TO DO
Tally the lines below that contain the word "QVQLVETGGGLVQPGGSLRLSCTASGFTFRYYFMNWVRQAPGKGLEWLSGISPNGGYTYYVDSVKGRFTISRDNAKNTLYLQMNSLQPDDTAVYFCARSDWLGGRTVDGLDYWGQGTQVTVSS". Only the number should be returned.

ENTRIES PROVIDED
══════════

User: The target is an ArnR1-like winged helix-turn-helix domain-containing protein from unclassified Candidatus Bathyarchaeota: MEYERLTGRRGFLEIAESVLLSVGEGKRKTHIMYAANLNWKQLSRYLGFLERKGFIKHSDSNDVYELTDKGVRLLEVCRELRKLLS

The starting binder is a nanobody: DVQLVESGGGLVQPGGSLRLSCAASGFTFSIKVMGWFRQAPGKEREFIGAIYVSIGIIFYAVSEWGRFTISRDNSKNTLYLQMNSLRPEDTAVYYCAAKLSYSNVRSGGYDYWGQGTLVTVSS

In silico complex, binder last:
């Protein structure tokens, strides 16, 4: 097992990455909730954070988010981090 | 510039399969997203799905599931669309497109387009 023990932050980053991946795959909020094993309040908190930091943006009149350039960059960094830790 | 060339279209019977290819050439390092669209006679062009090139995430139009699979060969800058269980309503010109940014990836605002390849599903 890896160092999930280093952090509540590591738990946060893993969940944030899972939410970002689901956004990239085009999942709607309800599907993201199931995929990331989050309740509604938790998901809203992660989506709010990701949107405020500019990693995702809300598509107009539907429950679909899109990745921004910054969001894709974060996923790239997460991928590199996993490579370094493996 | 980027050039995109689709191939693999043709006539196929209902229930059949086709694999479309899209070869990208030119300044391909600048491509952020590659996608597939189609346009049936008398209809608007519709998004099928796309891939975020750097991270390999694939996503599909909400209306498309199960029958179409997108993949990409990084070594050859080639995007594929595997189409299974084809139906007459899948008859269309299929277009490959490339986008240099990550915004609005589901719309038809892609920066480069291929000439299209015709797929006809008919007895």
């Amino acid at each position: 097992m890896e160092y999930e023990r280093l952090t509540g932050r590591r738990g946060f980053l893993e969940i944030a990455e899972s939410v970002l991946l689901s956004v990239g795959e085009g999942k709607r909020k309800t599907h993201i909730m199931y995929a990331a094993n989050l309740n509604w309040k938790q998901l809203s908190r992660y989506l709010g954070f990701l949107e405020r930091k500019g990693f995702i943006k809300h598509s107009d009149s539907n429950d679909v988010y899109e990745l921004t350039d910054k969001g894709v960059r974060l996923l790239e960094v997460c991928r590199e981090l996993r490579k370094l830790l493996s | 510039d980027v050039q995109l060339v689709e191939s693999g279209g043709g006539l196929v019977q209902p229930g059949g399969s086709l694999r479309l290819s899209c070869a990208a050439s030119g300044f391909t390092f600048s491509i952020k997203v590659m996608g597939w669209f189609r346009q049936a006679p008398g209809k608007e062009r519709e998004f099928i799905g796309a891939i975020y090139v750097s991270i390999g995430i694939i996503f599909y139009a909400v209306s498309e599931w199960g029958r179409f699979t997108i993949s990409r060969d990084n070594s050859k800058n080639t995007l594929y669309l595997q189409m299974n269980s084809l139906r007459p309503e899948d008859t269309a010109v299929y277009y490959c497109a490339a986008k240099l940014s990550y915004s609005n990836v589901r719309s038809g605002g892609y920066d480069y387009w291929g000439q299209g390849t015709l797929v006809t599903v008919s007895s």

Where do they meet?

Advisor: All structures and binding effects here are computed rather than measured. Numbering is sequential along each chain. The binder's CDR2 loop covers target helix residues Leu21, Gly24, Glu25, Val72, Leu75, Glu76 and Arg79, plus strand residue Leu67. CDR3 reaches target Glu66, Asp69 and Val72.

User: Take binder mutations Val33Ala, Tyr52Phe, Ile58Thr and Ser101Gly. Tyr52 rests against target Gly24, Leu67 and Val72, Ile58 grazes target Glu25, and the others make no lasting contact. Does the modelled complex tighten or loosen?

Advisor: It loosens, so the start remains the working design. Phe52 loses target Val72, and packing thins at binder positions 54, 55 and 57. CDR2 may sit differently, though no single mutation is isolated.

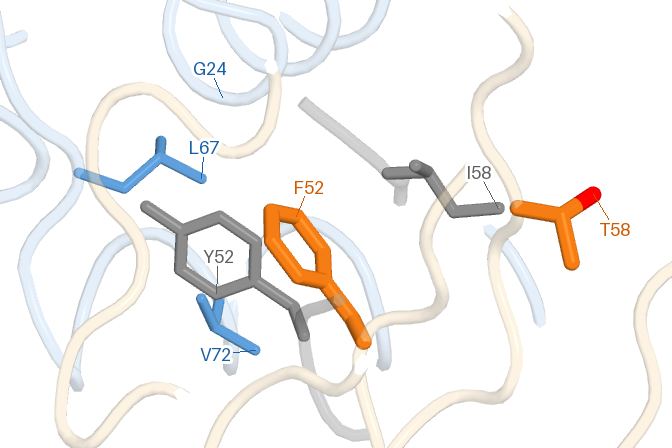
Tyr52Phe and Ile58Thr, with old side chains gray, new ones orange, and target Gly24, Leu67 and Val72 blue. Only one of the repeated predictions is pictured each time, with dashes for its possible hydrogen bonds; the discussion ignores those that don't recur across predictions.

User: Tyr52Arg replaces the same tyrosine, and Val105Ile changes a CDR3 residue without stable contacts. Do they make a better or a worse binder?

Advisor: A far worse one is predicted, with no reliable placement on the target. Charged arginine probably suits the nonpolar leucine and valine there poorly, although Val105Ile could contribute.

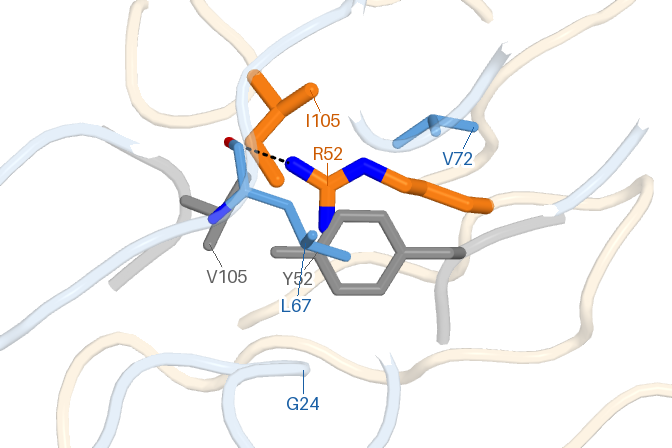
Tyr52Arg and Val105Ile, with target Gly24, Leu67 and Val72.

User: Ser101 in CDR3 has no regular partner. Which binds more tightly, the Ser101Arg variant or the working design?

══════════

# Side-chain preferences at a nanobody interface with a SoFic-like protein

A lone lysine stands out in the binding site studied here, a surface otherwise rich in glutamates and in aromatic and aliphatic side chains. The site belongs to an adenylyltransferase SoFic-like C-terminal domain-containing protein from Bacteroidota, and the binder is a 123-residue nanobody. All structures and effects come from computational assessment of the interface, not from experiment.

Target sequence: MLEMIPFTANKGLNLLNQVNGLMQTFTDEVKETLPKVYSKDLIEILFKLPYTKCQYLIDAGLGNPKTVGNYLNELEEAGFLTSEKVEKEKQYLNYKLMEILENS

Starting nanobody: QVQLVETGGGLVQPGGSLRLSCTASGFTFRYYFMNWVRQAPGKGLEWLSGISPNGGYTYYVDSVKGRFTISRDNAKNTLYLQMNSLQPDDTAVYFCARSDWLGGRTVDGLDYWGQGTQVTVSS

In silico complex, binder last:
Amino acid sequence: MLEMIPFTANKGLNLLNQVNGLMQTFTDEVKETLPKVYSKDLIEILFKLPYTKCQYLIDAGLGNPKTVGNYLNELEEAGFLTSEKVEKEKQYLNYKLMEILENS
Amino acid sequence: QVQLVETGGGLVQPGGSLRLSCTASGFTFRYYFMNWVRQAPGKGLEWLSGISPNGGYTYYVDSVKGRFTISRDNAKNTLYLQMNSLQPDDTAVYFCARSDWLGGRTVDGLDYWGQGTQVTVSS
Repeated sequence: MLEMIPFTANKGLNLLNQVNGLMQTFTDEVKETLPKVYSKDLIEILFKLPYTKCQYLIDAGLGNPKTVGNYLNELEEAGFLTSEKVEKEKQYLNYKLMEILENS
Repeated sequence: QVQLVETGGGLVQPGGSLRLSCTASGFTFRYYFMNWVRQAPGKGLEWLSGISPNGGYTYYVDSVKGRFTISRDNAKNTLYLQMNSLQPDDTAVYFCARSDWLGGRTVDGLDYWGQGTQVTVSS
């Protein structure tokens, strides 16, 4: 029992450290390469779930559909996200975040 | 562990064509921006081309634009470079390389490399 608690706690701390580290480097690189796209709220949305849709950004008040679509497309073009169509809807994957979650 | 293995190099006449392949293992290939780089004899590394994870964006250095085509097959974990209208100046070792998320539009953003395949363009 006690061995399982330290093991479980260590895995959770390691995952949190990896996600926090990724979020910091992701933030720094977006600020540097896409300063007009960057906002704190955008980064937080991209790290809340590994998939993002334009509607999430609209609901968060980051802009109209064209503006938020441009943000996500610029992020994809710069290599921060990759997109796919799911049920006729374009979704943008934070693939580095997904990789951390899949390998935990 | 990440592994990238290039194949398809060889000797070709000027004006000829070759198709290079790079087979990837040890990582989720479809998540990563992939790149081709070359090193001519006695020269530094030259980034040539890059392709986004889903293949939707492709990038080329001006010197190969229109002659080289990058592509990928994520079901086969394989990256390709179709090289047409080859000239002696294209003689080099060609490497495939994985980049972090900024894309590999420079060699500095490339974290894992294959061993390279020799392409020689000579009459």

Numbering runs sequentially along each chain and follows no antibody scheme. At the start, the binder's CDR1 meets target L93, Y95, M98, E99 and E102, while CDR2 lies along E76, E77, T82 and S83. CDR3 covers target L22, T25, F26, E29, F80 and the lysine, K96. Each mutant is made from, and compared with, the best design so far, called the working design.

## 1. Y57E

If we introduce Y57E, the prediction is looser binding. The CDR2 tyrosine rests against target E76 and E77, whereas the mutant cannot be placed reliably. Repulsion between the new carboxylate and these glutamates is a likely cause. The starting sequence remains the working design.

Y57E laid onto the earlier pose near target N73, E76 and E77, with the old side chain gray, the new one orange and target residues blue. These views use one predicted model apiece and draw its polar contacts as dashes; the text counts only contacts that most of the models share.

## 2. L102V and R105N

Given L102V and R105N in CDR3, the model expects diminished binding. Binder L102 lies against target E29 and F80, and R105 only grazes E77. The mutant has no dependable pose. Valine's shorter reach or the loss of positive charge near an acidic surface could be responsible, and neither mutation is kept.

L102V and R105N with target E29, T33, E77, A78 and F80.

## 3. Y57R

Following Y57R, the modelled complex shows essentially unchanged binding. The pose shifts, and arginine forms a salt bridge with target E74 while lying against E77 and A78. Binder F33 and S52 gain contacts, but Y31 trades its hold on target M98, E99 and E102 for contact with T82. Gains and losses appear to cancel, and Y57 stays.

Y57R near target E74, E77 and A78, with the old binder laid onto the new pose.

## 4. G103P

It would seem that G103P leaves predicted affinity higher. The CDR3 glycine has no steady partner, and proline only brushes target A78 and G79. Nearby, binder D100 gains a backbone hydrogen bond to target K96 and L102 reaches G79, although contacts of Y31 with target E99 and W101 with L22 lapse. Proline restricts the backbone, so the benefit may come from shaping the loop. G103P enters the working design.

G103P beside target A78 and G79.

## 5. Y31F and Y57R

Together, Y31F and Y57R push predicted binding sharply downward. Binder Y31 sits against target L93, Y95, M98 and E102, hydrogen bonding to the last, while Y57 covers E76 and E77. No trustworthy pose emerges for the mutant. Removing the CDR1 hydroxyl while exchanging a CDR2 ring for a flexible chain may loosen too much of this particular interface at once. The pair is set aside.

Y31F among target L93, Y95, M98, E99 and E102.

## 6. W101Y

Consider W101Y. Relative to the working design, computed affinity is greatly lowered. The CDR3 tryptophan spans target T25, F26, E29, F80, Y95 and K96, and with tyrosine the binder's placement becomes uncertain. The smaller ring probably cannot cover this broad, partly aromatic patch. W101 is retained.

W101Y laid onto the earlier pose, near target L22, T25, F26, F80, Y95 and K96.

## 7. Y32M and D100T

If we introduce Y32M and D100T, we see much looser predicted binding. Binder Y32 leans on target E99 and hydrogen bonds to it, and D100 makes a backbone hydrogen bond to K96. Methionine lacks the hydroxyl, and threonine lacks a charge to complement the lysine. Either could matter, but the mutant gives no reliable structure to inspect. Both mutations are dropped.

══════════

PROBLEM SOLUTION
3